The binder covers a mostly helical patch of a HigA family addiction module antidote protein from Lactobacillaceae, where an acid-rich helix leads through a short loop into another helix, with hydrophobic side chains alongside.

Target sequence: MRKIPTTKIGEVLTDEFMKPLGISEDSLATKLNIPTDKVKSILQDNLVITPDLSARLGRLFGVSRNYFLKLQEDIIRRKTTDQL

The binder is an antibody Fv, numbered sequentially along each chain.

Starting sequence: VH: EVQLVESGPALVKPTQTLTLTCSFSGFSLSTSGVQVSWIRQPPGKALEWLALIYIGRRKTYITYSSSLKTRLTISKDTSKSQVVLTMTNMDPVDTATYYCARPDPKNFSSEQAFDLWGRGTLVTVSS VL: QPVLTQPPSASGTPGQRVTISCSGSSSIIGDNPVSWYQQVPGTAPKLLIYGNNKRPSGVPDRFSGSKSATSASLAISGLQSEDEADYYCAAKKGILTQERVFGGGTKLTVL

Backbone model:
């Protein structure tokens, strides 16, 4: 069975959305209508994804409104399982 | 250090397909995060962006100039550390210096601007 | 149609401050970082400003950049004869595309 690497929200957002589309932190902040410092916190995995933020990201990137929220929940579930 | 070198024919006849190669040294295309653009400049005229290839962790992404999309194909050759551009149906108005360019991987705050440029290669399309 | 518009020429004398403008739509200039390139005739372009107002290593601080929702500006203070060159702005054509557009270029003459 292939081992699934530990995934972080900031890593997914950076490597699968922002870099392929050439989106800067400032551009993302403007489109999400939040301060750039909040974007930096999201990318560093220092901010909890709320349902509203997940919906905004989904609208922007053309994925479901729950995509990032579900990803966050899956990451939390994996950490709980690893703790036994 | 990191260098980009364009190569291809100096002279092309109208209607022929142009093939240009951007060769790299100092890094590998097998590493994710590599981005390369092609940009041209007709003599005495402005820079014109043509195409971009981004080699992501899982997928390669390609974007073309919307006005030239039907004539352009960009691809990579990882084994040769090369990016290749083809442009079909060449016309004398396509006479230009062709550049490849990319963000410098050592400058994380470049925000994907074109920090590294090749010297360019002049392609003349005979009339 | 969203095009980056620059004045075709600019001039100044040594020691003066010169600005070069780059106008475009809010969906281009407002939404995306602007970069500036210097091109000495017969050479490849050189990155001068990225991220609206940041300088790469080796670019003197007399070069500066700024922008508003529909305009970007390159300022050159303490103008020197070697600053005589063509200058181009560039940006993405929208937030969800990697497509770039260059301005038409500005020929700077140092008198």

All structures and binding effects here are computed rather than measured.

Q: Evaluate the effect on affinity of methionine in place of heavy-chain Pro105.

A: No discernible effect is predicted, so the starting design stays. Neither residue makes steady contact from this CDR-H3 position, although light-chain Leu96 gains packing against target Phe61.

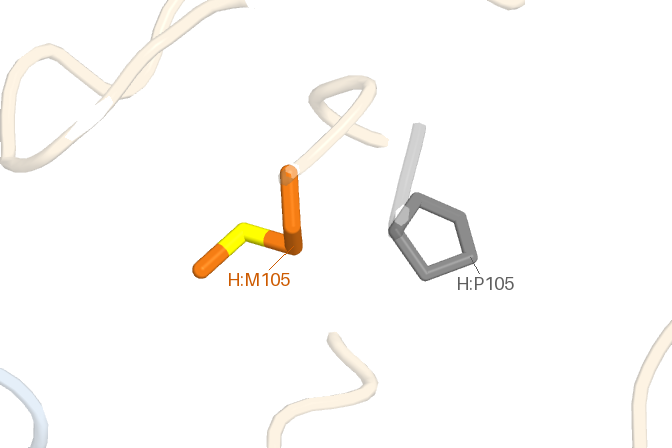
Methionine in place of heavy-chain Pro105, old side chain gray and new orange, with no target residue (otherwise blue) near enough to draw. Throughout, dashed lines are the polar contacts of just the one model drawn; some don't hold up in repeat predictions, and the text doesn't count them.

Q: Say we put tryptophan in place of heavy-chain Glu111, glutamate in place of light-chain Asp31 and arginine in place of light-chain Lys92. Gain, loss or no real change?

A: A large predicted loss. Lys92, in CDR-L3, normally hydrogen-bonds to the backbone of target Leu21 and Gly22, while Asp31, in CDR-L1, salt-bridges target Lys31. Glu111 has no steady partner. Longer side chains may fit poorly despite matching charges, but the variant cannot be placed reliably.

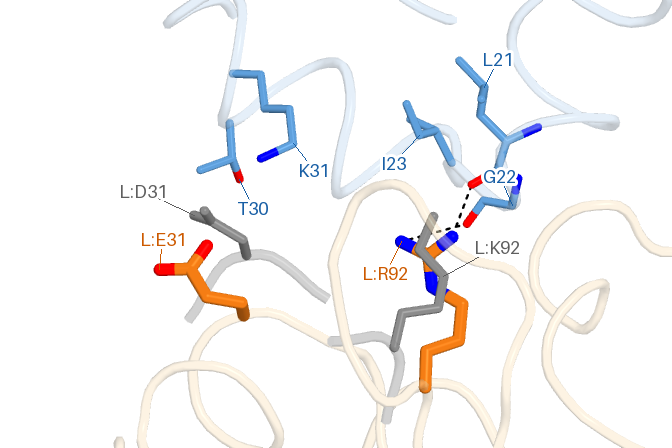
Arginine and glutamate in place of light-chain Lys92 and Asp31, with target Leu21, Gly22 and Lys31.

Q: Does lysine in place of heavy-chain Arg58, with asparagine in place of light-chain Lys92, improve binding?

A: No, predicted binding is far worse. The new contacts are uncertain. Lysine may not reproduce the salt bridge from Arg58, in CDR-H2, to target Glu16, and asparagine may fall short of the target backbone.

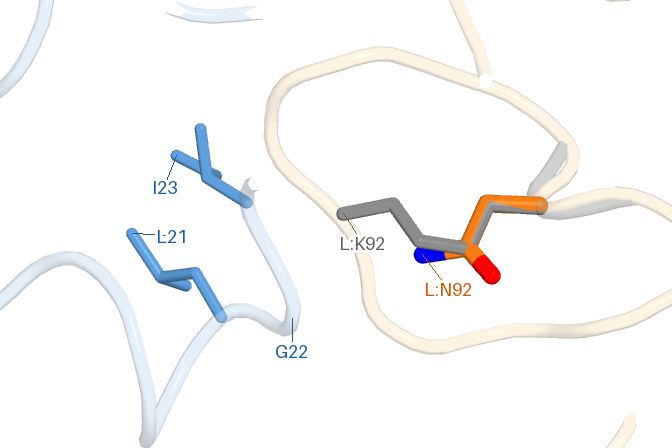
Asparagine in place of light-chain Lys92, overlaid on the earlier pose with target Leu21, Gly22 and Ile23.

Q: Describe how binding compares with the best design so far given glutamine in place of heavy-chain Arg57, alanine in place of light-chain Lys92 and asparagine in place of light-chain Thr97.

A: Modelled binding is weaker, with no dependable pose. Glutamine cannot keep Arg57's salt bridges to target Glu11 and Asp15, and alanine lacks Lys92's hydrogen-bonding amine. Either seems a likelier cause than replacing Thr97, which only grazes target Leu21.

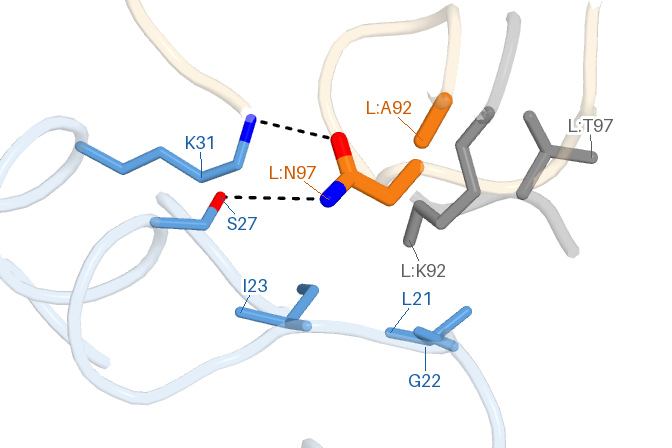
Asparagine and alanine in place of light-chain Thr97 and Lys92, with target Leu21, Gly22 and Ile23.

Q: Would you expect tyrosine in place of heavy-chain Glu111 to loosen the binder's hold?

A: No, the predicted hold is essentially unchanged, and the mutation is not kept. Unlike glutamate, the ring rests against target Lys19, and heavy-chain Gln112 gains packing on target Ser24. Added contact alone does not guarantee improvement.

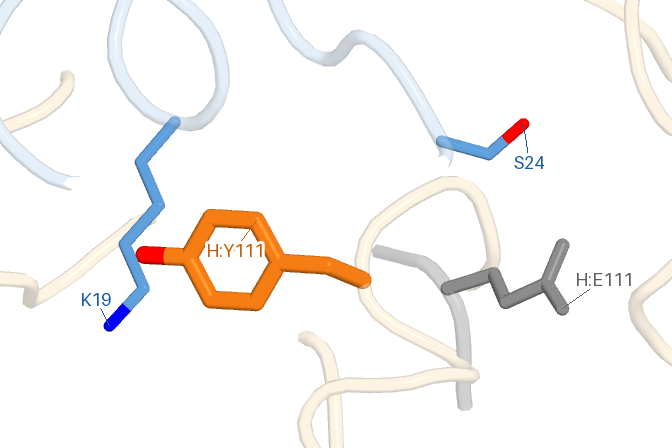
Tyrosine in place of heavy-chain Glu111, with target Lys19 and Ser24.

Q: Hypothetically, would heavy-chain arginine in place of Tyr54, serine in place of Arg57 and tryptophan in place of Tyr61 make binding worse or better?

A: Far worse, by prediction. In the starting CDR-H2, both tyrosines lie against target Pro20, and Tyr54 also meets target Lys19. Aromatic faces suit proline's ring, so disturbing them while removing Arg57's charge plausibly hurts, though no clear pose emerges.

**DESCRIPTION OF THE TASK:**
Since the copy must contain no pictures, return only the text of the records, exactly as it stands.

**RESULT FOR THIS TASK:**
The binder covers a mostly helical patch of a HigA family addiction module antidote protein from Lactobacillaceae, where an acid-rich helix leads through a short loop into another helix, with hydrophobic side chains alongside.

Target sequence: MRKIPTTKIGEVLTDEFMKPLGISEDSLATKLNIPTDKVKSILQDNLVITPDLSARLGRLFGVSRNYFLKLQEDIIRRKTTDQL

The binder is an antibody Fv, numbered sequentially along each chain.

Starting sequence: VH: EVQLVESGPALVKPTQTLTLTCSFSGFSLSTSGVQVSWIRQPPGKALEWLALIYIGRRKTYITYSSSLKTRLTISKDTSKSQVVLTMTNMDPVDTATYYCARPDPKNFSSEQAFDLWGRGTLVTVSS VL: QPVLTQPPSASGTPGQRVTISCSGSSSIIGDNPVSWYQQVPGTAPKLLIYGNNKRPSGVPDRFSGSKSATSASLAISGLQSEDEADYYCAAKKGILTQERVFGGGTKLTVL

Backbone model:
């Protein structure tokens, strides 16, 4: 069975959305209508994804409104399982 | 250090397909995060962006100039550390210096601007 | 149609401050970082400003950049004869595309 690497929200957002589309932190902040410092916190995995933020990201990137929220929940579930 | 070198024919006849190669040294295309653009400049005229290839962790992404999309194909050759551009149906108005360019991987705050440029290669399309 | 518009020429004398403008739509200039390139005739372009107002290593601080929702500006203070060159702005054509557009270029003459 292939081992699934530990995934972080900031890593997914950076490597699968922002870099392929050439989106800067400032551009993302403007489109999400939040301060750039909040974007930096999201990318560093220092901010909890709320349902509203997940919906905004989904609208922007053309994925479901729950995509990032579900990803966050899956990451939390994996950490709980690893703790036994 | 990191260098980009364009190569291809100096002279092309109208209607022929142009093939240009951007060769790299100092890094590998097998590493994710590599981005390369092609940009041209007709003599005495402005820079014109043509195409971009981004080699992501899982997928390669390609974007073309919307006005030239039907004539352009960009691809990579990882084994040769090369990016290749083809442009079909060449016309004398396509006479230009062709550049490849990319963000410098050592400058994380470049925000994907074109920090590294090749010297360019002049392609003349005979009339 | 969203095009980056620059004045075709600019001039100044040594020691003066010169600005070069780059106008475009809010969906281009407002939404995306602007970069500036210097091109000495017969050479490849050189990155001068990225991220609206940041300088790469080796670019003197007399070069500066700024922008508003529909305009970007390159300022050159303490103008020197070697600053005589063509200058181009560039940006993405929208937030969800990697497509770039260059301005038409500005020929700077140092008198």

All structures and binding effects here are computed rather than measured.

Q: Evaluate the effect on affinity of methionine in place of heavy-chain Pro105.

A: No discernible effect is predicted, so the starting design stays. Neither residue makes steady contact from this CDR-H3 position, although light-chain Leu96 gains packing against target Phe61.

Methionine in place of heavy-chain Pro105, old side chain gray and new orange, with no target residue (otherwise blue) near enough to draw. Throughout, dashed lines are the polar contacts of just the one model drawn; some don't hold up in repeat predictions, and the text doesn't count them.

Q: Say we put tryptophan in place of heavy-chain Glu111, glutamate in place of light-chain Asp31 and arginine in place of light-chain Lys92. Gain, loss or no real change?

A: A large predicted loss. Lys92, in CDR-L3, normally hydrogen-bonds to the backbone of target Leu21 and Gly22, while Asp31, in CDR-L1, salt-bridges target Lys31. Glu111 has no steady partner. Longer side chains may fit poorly despite matching charges, but the variant cannot be placed reliably.

Arginine and glutamate in place of light-chain Lys92 and Asp31, with target Leu21, Gly22 and Lys31.

Q: Does lysine in place of heavy-chain Arg58, with asparagine in place of light-chain Lys92, improve binding?

A: No, predicted binding is far worse. The new contacts are uncertain. Lysine may not reproduce the salt bridge from Arg58, in CDR-H2, to target Glu16, and asparagine may fall short of the target backbone.

Asparagine in place of light-chain Lys92, overlaid on the earlier pose with target Leu21, Gly22 and Ile23.

Q: Describe how binding compares with the best design so far given glutamine in place of heavy-chain Arg57, alanine in place of light-chain Lys92 and asparagine in place of light-chain Thr97.

A: Modelled binding is weaker, with no dependable pose. Glutamine cannot keep Arg57's salt bridges to target Glu11 and Asp15, and alanine lacks Lys92's hydrogen-bonding amine. Either seems a likelier cause than replacing Thr97, which only grazes target Leu21.

Asparagine and alanine in place of light-chain Thr97 and Lys92, with target Leu21, Gly22 and Ile23.

Q: Would you expect tyrosine in place of heavy-chain Glu111 to loosen the binder's hold?

A: No, the predicted hold is essentially unchanged, and the mutation is not kept. Unlike glutamate, the ring rests against target Lys19, and heavy-chain Gln112 gains packing on target Ser24. Added contact alone does not guarantee improvement.

Tyrosine in place of heavy-chain Glu111, with target Lys19 and Ser24.

Q: Hypothetically, would heavy-chain arginine in place of Tyr54, serine in place of Arg57 and tryptophan in place of Tyr61 make binding worse or better?

A: Far worse, by prediction. In the starting CDR-H2, both tyrosines lie against target Pro20, and Tyr54 also meets target Lys19. Aromatic faces suit proline's ring, so disturbing them while removing Arg57's charge plausibly hurts, though no clear pose emerges.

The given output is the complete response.